那一场仗打了三天三夜,八千守军对十万戎狄,没有粮草,没有后援,雪落下来的时候混着血,把雁门关的城墙染成了暗红色,沈砚左肩中了一箭,还挥着刀冲在最前面,他手里的长刀砍卷了刃,战甲上的血结了冰,所有人都杀红了眼,直到最后戎狄的大旗倒在雪地里,残兵往北边溃逃的时候,天边刚巧出了太阳。
沈砚站在尸山血海里拔下肩上的箭,对着剩下的三千多弟兄站在他身后,没人后退一步,往京城的方向磕了个头。
林嵩还在宫里做着逼宫登基的美梦,他算准了沈砚必死在雁门关,直到沈砚带着三千轻骑破了京城的城门,他才反应过来,自己权倾朝野铺了十年的网,就这么被一群从死人堆里爬出来的兵,硬生生撕了个粉碎。

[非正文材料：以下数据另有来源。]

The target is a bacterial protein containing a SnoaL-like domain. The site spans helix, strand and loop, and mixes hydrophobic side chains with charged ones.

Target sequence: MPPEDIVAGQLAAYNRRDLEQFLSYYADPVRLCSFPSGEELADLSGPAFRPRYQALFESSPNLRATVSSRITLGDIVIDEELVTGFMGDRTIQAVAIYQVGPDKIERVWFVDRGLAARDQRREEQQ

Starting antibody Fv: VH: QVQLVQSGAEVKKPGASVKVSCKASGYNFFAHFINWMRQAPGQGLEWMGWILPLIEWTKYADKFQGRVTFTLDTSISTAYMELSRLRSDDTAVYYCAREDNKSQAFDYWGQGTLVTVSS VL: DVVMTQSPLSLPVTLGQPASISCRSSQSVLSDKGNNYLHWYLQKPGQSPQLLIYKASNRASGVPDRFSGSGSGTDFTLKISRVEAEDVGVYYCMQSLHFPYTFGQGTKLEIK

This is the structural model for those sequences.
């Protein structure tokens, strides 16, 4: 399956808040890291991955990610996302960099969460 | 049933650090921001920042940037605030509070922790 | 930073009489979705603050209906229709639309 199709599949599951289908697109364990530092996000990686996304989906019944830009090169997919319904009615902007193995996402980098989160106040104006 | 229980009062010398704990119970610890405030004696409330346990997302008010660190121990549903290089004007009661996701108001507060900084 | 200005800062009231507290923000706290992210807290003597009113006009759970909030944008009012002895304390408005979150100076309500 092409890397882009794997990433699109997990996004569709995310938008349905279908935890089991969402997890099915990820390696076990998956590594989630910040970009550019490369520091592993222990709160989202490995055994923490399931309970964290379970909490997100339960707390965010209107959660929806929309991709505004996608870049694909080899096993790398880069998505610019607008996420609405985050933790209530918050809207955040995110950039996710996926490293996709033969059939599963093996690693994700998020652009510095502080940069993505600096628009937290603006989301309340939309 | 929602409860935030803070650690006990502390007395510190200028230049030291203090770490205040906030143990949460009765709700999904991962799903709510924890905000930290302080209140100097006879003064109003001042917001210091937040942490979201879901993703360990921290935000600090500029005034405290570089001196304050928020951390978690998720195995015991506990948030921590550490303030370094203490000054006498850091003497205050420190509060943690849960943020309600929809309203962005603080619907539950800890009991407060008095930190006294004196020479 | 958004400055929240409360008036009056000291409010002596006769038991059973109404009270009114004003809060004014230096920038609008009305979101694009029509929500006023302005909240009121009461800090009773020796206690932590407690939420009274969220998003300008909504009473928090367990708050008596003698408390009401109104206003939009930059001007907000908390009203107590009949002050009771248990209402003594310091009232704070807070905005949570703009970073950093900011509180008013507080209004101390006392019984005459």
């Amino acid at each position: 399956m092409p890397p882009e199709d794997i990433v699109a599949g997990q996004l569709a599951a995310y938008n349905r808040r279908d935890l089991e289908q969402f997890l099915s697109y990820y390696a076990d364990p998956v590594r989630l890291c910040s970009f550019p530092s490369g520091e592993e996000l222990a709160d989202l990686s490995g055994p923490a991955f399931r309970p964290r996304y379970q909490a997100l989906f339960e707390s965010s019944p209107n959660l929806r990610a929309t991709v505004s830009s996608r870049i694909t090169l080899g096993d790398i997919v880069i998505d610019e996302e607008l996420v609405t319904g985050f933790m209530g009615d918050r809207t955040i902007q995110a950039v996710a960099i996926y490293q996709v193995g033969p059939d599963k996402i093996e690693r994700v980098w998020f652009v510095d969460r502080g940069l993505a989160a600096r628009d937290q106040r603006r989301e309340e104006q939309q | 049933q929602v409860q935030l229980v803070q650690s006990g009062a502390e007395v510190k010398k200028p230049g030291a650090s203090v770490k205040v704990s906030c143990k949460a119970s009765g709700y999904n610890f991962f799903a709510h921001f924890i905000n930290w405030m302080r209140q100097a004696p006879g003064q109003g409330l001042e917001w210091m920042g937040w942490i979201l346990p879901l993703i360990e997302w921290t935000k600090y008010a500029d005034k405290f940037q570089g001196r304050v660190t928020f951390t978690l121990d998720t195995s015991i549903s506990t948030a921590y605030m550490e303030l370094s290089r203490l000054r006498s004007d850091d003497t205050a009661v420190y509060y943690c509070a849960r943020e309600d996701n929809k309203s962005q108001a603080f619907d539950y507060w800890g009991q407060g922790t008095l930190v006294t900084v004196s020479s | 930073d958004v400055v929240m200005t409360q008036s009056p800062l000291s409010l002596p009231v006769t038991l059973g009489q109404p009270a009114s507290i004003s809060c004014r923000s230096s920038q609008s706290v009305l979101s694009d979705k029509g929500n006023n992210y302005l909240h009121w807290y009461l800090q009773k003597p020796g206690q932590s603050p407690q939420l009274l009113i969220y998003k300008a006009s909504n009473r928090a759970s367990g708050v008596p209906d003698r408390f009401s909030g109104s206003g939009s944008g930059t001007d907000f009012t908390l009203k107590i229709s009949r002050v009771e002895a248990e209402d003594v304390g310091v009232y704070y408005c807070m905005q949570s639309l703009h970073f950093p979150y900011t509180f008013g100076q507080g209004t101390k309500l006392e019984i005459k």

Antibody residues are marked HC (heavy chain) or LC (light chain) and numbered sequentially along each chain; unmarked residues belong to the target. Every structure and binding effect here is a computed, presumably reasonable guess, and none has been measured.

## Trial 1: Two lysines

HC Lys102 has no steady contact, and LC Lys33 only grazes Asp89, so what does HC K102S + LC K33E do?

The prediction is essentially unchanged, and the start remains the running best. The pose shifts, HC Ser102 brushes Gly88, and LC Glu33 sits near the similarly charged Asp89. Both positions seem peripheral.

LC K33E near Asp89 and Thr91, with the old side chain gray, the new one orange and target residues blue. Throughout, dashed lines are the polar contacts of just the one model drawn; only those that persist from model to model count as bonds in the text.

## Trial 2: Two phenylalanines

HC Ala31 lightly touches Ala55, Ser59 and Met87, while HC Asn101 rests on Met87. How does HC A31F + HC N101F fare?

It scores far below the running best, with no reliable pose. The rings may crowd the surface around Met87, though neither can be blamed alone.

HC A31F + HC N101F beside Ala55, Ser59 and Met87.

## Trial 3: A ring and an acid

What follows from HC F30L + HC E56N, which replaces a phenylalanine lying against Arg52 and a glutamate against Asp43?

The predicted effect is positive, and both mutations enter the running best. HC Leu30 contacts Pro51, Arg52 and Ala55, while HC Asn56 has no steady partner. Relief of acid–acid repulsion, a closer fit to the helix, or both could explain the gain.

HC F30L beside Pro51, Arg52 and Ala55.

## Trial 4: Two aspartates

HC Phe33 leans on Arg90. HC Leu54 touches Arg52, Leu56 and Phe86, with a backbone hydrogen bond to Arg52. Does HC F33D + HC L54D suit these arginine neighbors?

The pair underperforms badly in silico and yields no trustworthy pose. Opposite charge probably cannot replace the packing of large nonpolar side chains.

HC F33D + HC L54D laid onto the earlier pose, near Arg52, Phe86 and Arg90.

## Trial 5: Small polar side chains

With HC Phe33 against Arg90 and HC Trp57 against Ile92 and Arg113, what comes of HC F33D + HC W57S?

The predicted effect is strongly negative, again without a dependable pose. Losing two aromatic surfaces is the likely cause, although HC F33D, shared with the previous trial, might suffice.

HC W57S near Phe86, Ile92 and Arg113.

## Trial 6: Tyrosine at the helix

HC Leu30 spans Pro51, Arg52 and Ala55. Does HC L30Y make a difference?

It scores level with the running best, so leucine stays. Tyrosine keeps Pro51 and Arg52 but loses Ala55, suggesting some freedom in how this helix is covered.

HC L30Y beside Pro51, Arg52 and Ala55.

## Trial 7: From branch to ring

金銮殿上,林嵩指着沈砚,脸色惨白,还在喊“我是当朝丞相,我权倾朝野,你敢动我?” 沈砚把他通敌的书信和布防图扔在他面前,笑了一声:“权倾朝野又如何?你卖了这天下的人,就该有被天下人逆战的一天。” 后来新帝登基,要封沈砚为镇国公,要把 half 的军权都交到他手里,他却辞了官,回了雁门关,有人问他难道不想做那权倾朝野的位置,他站在雁门关的城墙上看着北边的风沙,说我逆战一场,不是为了权,是为了这天下的老百姓,能安安稳稳吃一口热饭。
后世谈起这段旧事,总说那权倾朝野的林相算尽机关,却没算过人心向背,没算过那点不肯折的脊梁,能凭一场孤勇逆战,掀翻他铺了十年的权柄。 原来所谓权倾朝野,从来都不是不可撼动的天,只要还有人敢站出来逆战,那看似坚不可摧的权柄,不过是踏过去,就成了尘埃。